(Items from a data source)
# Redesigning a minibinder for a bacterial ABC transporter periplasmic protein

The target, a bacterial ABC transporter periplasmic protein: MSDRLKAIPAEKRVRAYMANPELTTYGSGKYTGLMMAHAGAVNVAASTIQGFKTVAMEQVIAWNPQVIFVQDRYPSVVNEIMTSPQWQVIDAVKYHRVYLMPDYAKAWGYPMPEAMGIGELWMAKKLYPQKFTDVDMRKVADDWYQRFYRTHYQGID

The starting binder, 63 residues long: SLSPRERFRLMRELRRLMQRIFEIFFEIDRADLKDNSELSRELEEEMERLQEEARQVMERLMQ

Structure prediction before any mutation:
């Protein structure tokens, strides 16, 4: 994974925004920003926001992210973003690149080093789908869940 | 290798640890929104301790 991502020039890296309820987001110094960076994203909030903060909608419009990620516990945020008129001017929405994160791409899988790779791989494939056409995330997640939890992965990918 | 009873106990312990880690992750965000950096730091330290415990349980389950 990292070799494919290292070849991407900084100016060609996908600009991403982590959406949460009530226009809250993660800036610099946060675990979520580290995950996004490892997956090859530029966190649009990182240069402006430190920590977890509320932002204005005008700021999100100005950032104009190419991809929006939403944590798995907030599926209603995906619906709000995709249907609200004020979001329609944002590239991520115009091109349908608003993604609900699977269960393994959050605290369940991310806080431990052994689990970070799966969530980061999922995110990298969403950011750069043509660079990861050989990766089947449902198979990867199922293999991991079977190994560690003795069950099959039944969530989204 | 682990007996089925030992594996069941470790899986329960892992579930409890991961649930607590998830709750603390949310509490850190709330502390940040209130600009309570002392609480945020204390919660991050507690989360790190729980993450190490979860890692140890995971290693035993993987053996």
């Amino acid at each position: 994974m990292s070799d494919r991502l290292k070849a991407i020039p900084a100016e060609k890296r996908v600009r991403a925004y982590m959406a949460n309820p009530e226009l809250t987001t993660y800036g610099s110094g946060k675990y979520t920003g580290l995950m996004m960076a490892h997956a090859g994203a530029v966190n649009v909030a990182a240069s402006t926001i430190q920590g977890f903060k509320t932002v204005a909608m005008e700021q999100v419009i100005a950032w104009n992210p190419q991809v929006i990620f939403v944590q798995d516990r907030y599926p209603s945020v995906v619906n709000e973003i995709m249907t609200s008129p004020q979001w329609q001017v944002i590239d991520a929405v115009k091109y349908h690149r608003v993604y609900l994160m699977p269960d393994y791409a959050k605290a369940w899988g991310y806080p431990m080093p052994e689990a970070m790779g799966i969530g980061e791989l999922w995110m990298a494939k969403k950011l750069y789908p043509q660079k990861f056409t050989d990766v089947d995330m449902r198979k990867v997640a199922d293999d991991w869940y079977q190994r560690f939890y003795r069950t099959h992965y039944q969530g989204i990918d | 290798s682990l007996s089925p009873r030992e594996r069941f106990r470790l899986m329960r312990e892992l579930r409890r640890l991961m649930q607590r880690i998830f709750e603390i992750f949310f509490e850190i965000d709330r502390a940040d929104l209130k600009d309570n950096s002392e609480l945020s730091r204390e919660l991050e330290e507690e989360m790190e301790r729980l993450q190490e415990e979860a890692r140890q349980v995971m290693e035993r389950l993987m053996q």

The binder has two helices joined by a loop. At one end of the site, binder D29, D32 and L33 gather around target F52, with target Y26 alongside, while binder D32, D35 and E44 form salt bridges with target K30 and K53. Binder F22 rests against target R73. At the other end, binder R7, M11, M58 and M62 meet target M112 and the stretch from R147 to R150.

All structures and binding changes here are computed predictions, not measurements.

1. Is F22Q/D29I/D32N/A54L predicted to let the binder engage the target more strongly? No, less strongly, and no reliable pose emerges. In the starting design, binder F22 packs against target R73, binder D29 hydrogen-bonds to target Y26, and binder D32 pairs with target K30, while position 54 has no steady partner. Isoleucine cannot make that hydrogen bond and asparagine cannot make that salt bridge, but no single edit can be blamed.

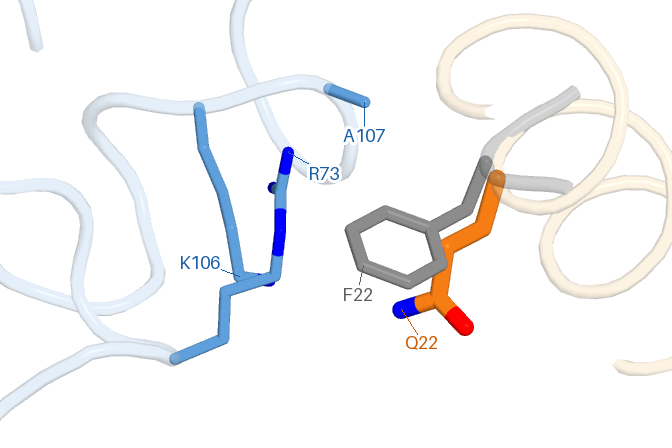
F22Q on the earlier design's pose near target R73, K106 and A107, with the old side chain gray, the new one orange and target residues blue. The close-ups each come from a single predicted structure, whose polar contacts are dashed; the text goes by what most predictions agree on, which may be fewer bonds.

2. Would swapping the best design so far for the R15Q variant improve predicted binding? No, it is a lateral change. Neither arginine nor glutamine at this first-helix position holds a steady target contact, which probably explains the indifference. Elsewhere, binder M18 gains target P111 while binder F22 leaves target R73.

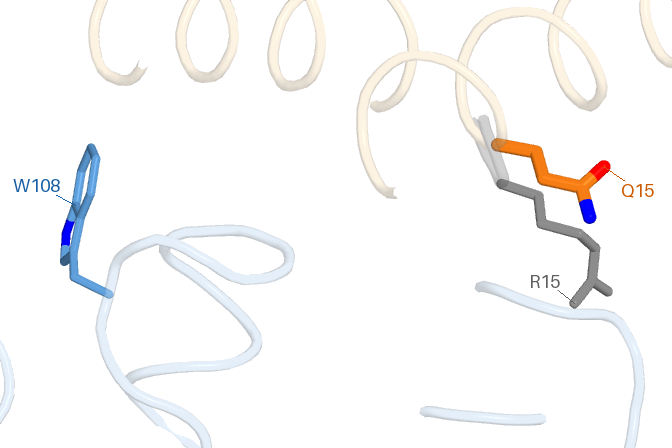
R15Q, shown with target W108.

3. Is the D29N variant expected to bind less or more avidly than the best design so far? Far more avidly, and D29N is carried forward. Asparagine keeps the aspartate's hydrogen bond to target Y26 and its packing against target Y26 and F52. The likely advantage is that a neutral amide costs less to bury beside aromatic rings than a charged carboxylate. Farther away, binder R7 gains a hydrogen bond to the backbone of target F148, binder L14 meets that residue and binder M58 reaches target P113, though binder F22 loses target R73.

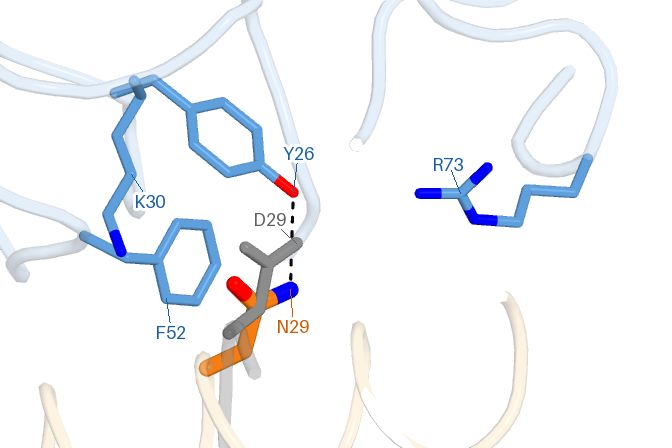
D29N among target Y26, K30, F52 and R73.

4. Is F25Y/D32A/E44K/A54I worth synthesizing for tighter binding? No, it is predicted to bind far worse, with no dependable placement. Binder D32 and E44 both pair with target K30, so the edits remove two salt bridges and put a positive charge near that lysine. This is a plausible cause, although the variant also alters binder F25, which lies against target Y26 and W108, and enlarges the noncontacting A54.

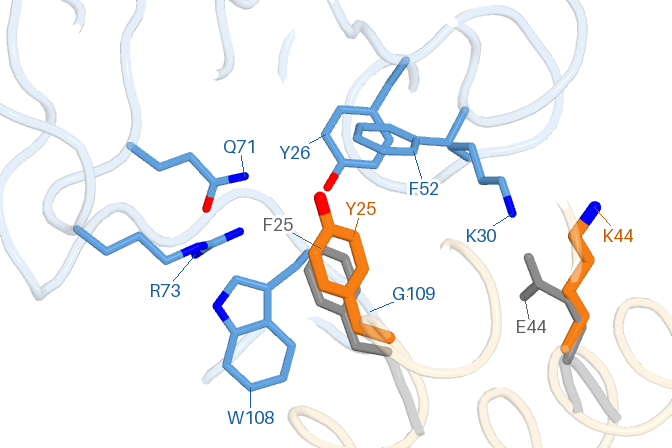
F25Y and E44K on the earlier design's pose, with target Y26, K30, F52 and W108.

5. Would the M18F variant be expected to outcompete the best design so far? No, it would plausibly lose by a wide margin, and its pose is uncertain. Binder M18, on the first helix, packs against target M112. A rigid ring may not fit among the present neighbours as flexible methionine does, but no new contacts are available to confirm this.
--
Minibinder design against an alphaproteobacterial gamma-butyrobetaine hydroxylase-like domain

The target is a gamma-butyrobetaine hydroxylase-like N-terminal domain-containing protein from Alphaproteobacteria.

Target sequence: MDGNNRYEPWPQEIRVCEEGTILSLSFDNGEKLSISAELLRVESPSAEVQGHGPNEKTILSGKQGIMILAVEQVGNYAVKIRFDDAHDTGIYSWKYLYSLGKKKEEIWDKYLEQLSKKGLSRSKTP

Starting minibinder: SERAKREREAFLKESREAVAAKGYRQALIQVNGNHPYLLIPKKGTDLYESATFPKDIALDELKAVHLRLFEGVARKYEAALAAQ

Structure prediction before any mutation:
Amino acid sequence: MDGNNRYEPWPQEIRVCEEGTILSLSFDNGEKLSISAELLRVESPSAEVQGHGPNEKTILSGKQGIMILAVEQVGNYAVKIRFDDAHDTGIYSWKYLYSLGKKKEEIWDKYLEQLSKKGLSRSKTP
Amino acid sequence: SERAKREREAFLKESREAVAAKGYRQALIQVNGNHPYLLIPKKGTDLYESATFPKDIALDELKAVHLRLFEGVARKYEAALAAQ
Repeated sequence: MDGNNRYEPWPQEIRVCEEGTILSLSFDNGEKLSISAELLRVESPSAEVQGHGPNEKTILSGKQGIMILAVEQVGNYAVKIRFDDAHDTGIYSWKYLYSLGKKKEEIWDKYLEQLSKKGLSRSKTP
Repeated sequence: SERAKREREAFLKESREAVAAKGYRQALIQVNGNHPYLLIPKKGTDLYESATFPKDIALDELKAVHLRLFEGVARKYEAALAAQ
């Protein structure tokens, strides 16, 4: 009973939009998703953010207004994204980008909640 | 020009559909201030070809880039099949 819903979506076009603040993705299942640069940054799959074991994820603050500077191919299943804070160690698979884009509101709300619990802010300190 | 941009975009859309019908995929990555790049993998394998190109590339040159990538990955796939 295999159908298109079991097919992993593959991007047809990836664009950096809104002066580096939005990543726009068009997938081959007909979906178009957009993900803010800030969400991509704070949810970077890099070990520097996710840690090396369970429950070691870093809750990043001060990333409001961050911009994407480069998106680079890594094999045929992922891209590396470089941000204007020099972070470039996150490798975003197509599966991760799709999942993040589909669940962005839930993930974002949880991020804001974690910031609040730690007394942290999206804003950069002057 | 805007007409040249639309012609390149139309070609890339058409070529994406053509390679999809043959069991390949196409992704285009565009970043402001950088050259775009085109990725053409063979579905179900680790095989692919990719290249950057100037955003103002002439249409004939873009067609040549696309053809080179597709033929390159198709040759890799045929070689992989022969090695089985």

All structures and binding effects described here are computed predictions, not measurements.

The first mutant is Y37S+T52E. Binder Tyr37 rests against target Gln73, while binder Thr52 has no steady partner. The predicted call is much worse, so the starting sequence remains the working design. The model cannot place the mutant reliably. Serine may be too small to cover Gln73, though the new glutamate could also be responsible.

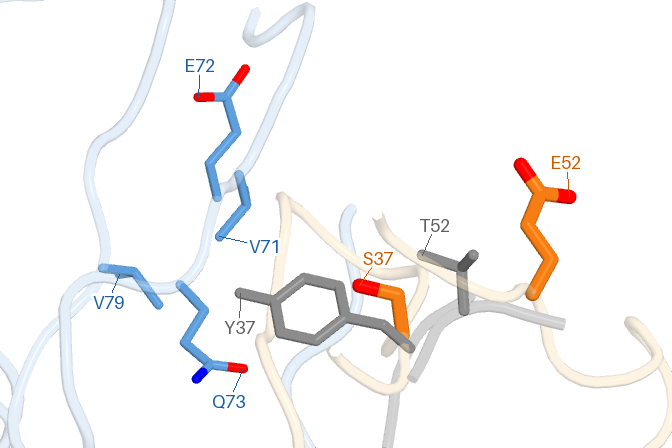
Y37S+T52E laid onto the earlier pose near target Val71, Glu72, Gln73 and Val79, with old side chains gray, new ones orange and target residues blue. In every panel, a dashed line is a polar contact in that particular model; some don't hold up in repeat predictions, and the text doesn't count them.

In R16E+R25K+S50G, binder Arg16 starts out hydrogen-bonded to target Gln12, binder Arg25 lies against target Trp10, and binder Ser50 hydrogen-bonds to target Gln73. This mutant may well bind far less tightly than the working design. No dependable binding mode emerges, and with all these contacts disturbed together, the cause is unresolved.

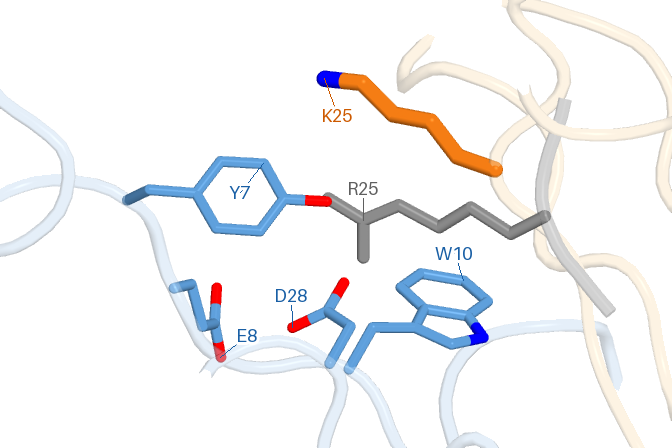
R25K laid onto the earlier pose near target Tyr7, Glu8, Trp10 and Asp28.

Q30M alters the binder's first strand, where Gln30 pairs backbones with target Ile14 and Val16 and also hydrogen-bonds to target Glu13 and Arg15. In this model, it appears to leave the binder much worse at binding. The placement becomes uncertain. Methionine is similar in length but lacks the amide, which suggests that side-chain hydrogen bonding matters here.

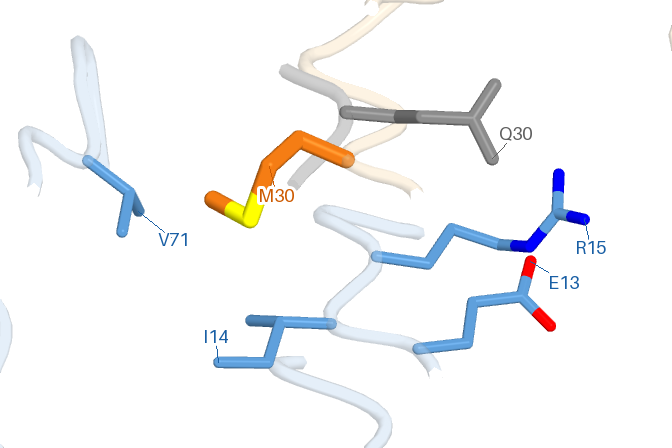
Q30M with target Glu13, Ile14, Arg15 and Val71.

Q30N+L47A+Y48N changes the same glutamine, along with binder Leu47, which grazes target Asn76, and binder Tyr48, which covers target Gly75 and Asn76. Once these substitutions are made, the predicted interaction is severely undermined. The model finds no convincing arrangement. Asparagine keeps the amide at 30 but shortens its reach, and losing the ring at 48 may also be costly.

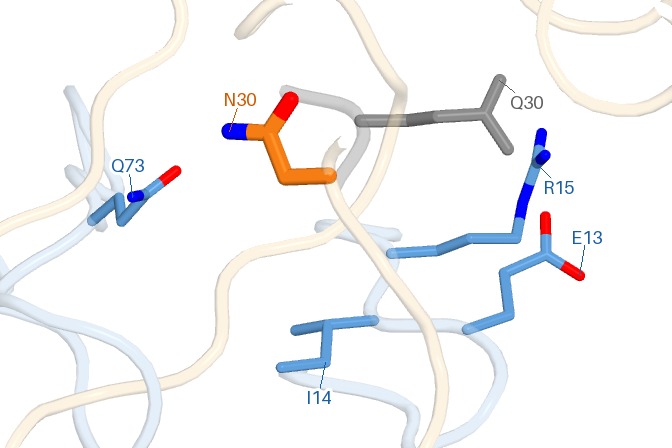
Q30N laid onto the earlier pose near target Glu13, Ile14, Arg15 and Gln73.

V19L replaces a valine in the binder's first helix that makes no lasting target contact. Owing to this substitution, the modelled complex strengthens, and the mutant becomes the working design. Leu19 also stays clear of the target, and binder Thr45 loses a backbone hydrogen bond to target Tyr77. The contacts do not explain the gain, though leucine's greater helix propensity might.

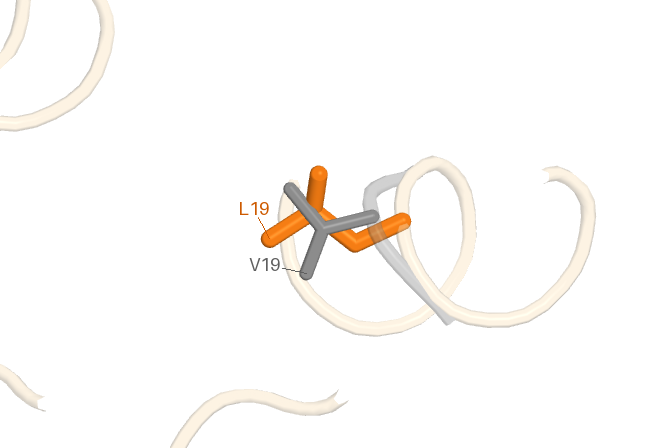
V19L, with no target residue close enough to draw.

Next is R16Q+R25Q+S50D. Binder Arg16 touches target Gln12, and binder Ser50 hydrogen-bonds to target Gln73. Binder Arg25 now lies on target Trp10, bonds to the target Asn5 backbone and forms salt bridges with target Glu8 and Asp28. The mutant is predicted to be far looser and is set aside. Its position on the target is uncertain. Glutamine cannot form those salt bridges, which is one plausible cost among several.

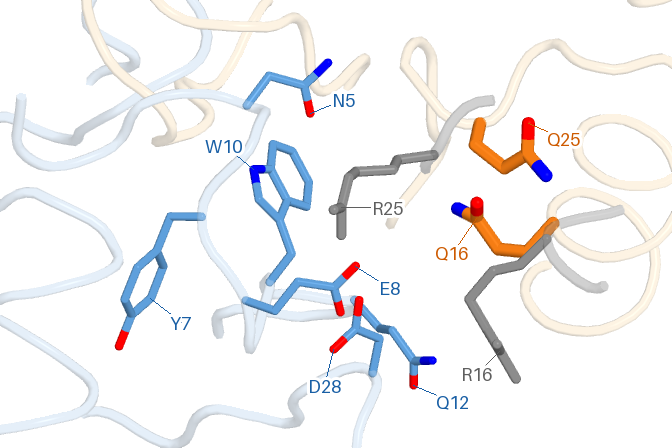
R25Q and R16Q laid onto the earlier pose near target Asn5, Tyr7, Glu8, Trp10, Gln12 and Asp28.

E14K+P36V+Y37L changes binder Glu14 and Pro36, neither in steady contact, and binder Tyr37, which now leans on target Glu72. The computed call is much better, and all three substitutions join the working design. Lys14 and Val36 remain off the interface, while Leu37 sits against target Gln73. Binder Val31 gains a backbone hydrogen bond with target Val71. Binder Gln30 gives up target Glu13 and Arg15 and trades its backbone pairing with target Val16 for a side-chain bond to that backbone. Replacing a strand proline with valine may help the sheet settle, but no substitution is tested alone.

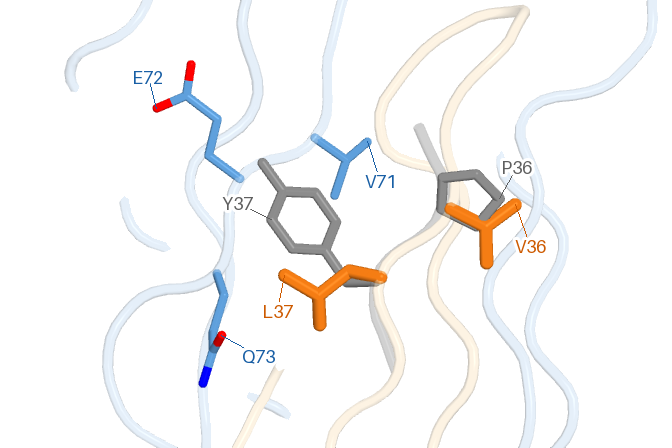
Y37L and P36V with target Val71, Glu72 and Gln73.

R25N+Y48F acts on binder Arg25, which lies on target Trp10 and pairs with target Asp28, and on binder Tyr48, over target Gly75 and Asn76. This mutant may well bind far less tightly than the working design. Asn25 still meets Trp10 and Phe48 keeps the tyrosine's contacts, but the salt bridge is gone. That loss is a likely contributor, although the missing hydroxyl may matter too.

> TO DO
Return exactly the lines that appear in the data above between the line containing "F22Q on the" and the line containing "R15Q, shown with target W108.", both of which are included, and leave the pictures out.

> ANSWER BOX
F22Q on the earlier design's pose near target R73, K106 and A107, with the old side chain gray, the new one orange and target residues blue. The close-ups each come from a single predicted structure, whose polar contacts are dashed; the text goes by what most predictions agree on, which may be fewer bonds.

2. Would swapping the best design so far for the R15Q variant improve predicted binding? No, it is a lateral change. Neither arginine nor glutamine at this first-helix position holds a steady target contact, which probably explains the indifference. Elsewhere, binder M18 gains target P111 while binder F22 leaves target R73.

R15Q, shown with target W108.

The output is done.